TASK STATEMENT >>
Going through the data below, please show each line containing the string "less".

▬▬▬▬▬▬

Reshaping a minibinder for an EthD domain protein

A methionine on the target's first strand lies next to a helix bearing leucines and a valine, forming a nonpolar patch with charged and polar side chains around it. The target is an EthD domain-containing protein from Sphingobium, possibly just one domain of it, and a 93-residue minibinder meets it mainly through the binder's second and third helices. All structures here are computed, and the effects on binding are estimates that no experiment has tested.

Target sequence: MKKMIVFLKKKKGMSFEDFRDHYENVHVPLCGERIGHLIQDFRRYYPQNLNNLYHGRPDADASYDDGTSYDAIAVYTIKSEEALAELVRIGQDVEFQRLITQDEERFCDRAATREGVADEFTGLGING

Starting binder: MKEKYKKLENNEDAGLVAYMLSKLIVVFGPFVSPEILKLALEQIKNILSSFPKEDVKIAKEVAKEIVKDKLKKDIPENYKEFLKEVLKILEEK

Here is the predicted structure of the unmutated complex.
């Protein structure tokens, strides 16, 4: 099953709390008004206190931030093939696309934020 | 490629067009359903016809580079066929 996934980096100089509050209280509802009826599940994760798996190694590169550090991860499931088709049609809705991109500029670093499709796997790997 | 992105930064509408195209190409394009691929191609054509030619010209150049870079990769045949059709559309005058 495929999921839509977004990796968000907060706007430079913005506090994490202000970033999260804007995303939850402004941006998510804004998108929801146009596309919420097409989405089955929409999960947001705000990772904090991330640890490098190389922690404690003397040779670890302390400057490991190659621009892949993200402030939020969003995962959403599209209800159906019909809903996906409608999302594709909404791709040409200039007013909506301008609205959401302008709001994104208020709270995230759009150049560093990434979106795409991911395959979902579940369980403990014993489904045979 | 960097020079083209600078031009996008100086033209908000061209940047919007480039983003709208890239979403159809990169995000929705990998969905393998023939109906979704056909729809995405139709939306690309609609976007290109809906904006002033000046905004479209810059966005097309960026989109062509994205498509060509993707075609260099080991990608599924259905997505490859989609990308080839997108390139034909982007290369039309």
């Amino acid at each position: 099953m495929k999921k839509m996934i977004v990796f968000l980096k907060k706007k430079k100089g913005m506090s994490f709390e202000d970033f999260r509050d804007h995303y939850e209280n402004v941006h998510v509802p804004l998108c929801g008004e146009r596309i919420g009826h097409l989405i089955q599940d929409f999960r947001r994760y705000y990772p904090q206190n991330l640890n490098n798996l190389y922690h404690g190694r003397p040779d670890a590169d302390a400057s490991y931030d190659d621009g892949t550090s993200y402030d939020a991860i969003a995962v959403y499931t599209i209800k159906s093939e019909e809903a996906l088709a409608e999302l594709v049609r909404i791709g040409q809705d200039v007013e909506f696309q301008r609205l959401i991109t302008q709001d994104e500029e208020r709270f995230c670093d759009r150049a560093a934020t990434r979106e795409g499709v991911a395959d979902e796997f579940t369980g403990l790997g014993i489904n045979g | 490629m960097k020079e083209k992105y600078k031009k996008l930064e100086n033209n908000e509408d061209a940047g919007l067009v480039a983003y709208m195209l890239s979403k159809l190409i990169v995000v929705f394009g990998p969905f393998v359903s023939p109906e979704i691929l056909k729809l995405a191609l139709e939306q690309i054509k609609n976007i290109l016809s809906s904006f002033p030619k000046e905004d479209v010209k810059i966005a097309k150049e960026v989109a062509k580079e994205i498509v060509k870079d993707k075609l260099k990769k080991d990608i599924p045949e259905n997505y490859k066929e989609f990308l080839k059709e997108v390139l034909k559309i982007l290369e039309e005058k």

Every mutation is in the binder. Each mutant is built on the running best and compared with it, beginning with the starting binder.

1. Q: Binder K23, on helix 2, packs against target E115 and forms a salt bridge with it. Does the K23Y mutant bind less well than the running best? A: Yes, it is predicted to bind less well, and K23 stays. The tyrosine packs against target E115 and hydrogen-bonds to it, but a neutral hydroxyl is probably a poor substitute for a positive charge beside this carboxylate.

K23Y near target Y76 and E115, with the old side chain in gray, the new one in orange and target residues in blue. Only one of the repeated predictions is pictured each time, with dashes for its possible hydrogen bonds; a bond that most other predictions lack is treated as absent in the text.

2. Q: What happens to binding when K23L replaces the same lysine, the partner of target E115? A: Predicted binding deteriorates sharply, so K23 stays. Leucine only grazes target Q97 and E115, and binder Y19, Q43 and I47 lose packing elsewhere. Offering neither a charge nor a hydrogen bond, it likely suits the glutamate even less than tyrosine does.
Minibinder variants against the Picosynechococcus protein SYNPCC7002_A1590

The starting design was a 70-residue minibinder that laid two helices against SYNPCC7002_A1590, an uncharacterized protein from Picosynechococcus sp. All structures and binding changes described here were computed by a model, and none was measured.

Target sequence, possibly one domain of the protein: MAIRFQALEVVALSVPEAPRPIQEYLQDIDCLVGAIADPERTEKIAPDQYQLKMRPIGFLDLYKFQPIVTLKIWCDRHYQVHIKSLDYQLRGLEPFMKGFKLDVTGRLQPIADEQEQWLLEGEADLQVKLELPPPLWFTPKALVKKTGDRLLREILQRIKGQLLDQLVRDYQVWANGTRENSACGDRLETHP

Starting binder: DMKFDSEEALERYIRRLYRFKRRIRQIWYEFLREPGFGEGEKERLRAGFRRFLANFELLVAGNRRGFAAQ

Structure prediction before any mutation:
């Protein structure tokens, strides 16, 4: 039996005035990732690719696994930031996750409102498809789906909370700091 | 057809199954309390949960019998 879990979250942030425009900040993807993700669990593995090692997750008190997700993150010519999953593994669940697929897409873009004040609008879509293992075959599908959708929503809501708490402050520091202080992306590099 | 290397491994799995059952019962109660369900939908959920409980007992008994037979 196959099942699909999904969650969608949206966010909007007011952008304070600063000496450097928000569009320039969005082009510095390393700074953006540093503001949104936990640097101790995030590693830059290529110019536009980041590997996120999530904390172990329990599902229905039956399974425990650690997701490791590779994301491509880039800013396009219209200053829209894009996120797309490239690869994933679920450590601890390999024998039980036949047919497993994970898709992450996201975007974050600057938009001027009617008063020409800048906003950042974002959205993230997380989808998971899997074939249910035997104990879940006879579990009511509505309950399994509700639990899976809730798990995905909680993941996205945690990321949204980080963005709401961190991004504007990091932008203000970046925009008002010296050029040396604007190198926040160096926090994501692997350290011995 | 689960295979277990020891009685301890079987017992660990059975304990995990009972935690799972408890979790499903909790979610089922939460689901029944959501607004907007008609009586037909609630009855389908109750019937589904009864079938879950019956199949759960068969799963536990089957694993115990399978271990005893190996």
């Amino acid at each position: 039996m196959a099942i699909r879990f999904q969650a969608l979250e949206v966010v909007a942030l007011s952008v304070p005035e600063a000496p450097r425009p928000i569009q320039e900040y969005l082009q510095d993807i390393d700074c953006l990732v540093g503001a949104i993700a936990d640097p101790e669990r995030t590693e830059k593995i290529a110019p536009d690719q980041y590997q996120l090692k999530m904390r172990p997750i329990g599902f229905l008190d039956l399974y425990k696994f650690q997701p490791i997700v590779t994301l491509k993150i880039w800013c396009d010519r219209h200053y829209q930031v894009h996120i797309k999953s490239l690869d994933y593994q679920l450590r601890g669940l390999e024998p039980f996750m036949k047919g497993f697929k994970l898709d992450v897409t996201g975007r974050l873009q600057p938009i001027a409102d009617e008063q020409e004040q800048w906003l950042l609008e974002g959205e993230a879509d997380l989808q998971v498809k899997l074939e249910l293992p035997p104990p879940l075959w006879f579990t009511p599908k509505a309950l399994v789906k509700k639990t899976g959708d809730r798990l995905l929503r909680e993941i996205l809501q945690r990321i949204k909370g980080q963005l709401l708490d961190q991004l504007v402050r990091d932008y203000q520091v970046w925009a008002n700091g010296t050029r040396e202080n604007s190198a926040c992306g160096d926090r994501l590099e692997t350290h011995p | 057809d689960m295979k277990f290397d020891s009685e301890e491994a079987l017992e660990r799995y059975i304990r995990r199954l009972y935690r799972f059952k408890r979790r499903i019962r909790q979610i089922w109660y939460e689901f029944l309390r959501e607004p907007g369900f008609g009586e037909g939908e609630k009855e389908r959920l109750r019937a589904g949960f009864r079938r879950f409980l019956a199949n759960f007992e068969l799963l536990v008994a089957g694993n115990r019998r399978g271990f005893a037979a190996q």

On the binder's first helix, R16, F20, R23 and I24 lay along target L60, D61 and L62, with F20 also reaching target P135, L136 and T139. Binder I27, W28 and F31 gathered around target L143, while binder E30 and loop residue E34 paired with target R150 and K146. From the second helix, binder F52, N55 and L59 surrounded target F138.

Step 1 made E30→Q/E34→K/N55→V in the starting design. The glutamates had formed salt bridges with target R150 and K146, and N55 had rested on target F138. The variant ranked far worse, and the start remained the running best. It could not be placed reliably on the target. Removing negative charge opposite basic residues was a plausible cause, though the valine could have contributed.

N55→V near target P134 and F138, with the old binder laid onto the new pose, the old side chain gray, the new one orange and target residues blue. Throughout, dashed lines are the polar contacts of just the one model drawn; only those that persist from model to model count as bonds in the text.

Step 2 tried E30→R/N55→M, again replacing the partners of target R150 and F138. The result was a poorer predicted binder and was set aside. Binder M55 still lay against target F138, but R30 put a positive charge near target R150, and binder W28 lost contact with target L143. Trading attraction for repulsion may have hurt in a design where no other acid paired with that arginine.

▬▬▬▬▬▬

TASK RESPONSE >>
1. Q: Binder K23, on helix 2, packs against target E115 and forms a salt bridge with it. Does the K23Y mutant bind less well than the running best? A: Yes, it is predicted to bind less well, and K23 stays. The tyrosine packs against target E115 and hydrogen-bonds to it, but a neutral hydroxyl is probably a poor substitute for a positive charge beside this carboxylate.
2. Q: What happens to binding when K23L replaces the same lysine, the partner of target E115? A: Predicted binding deteriorates sharply, so K23 stays. Leucine only grazes target Q97 and E115, and binder Y19, Q43 and I47 lose packing elsewhere. Offering neither a charge nor a hydrogen bond, it likely suits the glutamate even less than tyrosine does.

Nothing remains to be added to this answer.